Evidence of charged interface states limited scattering in GaN heterostructures

This study provides experimental evidence of charged interface states limited scattering in III-nitride heterostructures. Temperature-dependent Hall measurements and temperature-dependent I_D-V_G measurements indicate a significant influence of the charged interface states on the electron mobility in different AlGaN/GaN heterostructures where the characteristic of the interface is controlled by modulating the growth conditions. Charged interface states at the AlGaN/GaN heterointerface lead to electron scattering as the distance between the centroid of the two-dimensional electron gas and the interface decreases with increasing electron density. It is observed that a component of experimental Hall mobility, which ranges between 9.2 × 10³ and 3.4 × 10⁴ cm²/V s among the three samples, obtained after adding all the scattering events using Matthiessen's rule cannot be explained completely by considering all the conventional scattering mechanisms such as phonon-phonon scattering, interface roughness scattering, and dislocation density scattering. An in-depth analysis reveals a significant scattering of channel electrons by the charged states at the GaN/AlN/AlGaN interface.
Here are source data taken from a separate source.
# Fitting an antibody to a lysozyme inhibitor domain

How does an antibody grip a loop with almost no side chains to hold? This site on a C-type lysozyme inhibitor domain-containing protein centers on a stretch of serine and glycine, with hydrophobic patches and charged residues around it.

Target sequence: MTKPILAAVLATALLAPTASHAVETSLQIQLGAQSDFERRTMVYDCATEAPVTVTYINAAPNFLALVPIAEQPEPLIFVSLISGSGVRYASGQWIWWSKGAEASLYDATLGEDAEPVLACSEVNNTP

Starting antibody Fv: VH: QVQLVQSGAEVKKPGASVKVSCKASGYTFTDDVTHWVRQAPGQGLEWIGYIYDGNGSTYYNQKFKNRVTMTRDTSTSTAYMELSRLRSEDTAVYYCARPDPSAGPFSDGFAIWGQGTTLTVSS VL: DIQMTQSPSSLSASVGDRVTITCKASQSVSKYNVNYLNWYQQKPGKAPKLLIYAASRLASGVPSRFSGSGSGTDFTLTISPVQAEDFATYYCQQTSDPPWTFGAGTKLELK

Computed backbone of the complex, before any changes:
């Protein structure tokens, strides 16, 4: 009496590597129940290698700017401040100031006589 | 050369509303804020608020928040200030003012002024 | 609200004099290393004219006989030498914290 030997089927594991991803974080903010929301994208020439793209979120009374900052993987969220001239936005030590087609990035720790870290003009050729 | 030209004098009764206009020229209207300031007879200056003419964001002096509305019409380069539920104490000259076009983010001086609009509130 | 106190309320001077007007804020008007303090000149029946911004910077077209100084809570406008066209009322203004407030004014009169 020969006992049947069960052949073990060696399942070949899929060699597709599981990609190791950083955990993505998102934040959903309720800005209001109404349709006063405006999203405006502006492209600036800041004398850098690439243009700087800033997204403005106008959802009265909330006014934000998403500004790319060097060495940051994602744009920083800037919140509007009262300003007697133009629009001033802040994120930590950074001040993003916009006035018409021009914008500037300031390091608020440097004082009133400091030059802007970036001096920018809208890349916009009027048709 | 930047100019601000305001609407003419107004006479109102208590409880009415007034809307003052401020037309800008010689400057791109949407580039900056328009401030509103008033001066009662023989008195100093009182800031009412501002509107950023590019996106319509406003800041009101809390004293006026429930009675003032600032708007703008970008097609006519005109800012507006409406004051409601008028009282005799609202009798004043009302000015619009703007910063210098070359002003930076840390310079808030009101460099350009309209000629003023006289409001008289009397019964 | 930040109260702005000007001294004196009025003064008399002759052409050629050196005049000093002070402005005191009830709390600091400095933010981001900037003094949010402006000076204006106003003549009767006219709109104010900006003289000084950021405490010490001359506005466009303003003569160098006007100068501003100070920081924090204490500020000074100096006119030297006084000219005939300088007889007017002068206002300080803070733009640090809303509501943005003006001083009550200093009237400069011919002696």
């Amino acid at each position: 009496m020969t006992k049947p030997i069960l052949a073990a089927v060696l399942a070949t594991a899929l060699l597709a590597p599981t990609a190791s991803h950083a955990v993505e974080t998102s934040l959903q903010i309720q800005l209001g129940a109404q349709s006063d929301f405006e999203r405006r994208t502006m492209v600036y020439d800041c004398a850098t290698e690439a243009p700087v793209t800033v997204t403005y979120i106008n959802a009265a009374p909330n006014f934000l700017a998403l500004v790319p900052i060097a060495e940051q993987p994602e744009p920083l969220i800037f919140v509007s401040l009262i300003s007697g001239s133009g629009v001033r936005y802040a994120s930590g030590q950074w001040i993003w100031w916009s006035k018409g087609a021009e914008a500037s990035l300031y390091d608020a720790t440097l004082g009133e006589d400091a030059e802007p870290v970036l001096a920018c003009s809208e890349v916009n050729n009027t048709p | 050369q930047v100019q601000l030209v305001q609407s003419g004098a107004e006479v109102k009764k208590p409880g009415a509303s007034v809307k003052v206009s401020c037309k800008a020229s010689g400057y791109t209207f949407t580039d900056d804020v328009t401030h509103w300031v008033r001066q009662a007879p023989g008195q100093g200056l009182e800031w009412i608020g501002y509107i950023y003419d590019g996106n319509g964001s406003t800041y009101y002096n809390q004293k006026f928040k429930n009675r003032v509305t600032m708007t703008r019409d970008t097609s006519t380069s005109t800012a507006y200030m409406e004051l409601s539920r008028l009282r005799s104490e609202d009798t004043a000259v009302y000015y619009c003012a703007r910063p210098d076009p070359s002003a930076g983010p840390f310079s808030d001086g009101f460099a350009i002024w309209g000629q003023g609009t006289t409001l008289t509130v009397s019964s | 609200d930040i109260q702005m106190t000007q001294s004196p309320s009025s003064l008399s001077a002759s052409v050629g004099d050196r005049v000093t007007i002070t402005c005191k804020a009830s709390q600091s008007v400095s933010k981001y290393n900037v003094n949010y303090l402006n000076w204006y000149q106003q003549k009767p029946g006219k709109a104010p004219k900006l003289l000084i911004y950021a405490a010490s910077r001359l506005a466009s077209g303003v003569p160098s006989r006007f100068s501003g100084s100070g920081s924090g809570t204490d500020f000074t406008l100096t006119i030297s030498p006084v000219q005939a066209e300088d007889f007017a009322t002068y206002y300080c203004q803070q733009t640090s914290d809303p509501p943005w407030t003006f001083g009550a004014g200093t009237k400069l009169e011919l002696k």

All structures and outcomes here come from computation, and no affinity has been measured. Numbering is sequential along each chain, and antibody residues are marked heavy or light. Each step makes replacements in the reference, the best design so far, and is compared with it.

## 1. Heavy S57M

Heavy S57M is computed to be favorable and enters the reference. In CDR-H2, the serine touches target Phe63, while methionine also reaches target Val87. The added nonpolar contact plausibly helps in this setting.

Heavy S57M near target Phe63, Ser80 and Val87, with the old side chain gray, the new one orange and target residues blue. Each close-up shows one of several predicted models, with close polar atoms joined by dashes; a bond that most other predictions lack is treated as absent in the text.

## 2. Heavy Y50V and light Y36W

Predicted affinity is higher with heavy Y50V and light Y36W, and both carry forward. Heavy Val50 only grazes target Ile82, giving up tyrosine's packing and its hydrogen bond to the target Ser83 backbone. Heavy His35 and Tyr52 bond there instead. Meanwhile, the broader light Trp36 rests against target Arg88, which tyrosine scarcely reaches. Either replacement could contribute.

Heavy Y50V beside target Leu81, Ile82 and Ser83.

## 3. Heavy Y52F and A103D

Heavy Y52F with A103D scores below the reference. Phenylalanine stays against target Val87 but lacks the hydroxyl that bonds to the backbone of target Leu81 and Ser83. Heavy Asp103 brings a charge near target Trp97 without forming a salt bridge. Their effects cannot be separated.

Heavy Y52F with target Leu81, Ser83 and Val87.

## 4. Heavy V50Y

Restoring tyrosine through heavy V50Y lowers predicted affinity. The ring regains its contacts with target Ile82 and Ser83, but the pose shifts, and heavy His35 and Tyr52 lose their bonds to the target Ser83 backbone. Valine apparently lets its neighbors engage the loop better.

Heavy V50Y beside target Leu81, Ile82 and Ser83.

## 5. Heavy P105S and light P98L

Furthermore, the estimated interface states from the temperature-dependent subthreshold slopes conducted on the fabricated high electron mobility transistors are in good agreement with the charged interface states extracted from the temperature-dependent Hall measurements. A good understanding on this new scattering mechanism in the GaN heterostructure may help in designing high-performance III-nitride devices in the future.